The form of the object Day Wage by Mateusz Choróbski reflects the disillusioned conviction of the social hierarchy, a division into those occupying the “higher” and “lower” strata of society. It is a cylinder made from cement wastenfrom a construction site in its upper level, and melted brass coins with a nominal value of 0.01 PLN at the bottom, the total of which equals the daily “minimum wage” mandated by Polish law.
This visually austere piece is a succinct embodiment of the majority of subjects which fascinate the artist: capital determining a stratification system, the standard of living and barriers of economic exclusion; disciplinary power regulating society; analytics creating a phantasm of the average – all of this against the backdrop of late capitalism.
Apart from obvious associations with savings from one’s home budget, the accumulation of capital and the disproportionate division of resources, the form of the object also brings to mind a fragment from a bar chart – a symptomatic image of the typically sterile aesthetic of statistics.
On the one hand, statistics represent homogeneity, eradicating individuality in order to perform their analytical procedures.

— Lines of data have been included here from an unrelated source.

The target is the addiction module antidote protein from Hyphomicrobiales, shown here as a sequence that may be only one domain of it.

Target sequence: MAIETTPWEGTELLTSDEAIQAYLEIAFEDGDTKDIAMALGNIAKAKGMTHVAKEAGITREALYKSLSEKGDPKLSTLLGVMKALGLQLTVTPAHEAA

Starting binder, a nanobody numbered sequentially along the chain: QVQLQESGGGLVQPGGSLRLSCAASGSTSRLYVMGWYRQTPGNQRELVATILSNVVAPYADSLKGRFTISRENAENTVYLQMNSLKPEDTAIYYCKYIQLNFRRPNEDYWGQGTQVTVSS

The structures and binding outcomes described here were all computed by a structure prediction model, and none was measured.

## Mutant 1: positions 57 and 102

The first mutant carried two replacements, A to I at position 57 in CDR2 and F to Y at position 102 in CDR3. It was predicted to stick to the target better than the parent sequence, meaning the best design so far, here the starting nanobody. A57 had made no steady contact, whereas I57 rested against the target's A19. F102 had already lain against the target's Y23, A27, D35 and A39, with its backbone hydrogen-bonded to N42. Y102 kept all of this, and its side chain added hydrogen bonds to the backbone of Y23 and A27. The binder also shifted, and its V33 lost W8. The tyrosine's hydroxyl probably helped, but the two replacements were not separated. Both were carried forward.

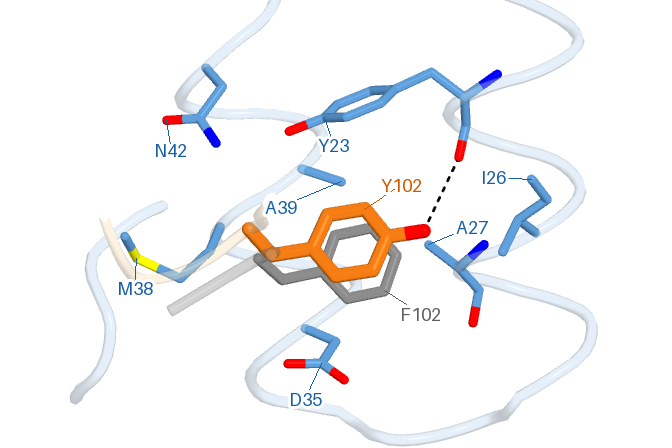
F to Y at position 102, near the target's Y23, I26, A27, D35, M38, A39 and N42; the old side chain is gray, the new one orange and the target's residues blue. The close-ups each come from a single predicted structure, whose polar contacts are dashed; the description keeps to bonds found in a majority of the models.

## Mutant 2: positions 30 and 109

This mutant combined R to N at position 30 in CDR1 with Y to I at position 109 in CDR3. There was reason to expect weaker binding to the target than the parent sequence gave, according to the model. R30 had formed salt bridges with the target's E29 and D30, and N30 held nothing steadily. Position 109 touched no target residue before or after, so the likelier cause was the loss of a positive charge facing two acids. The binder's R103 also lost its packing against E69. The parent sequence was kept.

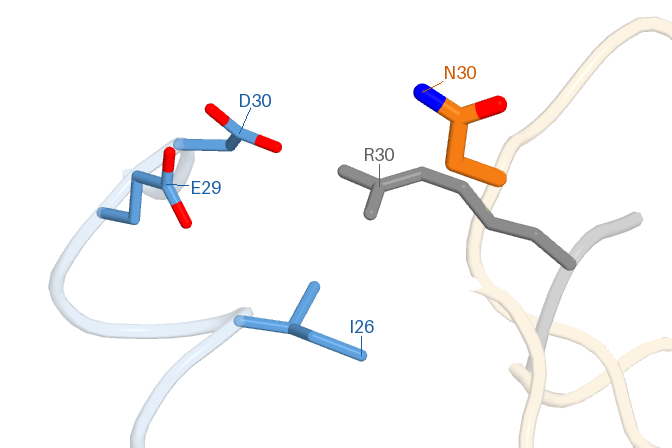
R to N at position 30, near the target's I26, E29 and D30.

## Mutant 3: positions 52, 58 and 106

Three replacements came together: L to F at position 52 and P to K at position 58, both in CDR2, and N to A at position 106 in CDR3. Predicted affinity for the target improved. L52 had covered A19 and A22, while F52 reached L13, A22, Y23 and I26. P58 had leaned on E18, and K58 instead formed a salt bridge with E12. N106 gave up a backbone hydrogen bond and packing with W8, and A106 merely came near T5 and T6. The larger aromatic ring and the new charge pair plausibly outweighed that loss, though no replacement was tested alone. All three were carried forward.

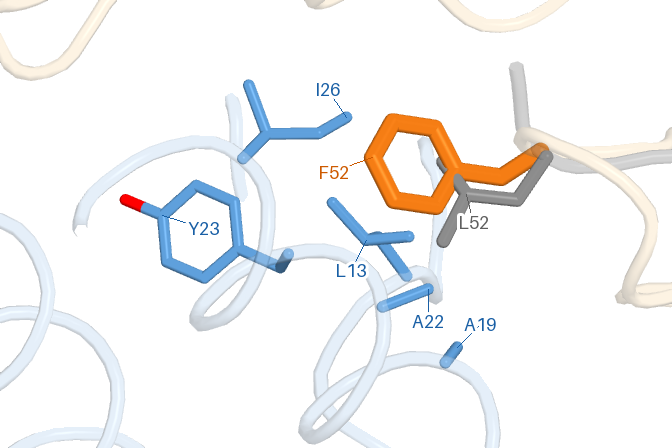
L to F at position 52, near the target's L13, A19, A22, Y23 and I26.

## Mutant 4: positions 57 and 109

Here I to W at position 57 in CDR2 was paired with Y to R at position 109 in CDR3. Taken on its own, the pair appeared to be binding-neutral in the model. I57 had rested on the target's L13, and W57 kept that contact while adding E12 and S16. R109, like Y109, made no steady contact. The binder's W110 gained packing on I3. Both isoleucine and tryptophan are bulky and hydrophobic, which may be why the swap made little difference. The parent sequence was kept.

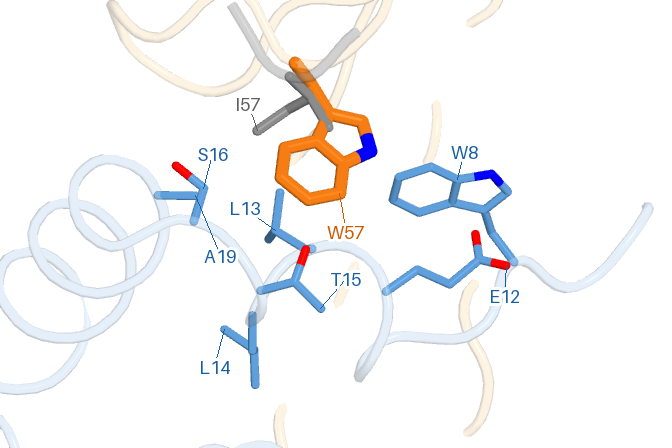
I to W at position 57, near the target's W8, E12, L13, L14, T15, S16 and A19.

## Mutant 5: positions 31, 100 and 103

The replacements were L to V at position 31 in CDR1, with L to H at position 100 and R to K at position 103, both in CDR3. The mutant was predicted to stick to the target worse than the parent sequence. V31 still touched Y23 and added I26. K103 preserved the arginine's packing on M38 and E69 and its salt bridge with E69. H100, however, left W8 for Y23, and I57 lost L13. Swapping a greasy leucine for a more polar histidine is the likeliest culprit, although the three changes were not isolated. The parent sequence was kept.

On the other hand, they anchor abstraction in reality by creating a sense of the irrefutability of the numbers that shape the way we view ourselves and the world around us, blurring the distinction between an individual person and uniform data, which do not require any empathy from us.
Mateusz Choróbski was born in Radomsko, Poland in 1987. He currently lives and works in Warsaw. In his artistic undertakings, Mateusz Choróbski tests various ranges and scales of artistic expression, from short films to complex arrangements in gallery spaces, or contextual activities in public spaces. A significant aspect of his work is awareness of the relationship, including picture viewer space, which is evident in the themes explored by him and influences the specific nature of his creativity. His works have been exhibited: La Fondazione, Roma (2019); Contemporary Art Center Labirynt, Lublin (2019); Wschód, Warsaw (2019); Neue Alte Brücke, Frankfurt & Union Pacific, London & Wschód, Warsaw (2018); Les Bains Douches, Alençon (2017); Kronika Centre for Contemporary Art, Bytom (2016); Contemporary Art Center Arsenał, Białystok (2015); Another Vacant Space, Berlin (2013).
Pier Paolo Pancotto is curator of the Art Club exhibition program at Villa Medici – French Academy in Rome.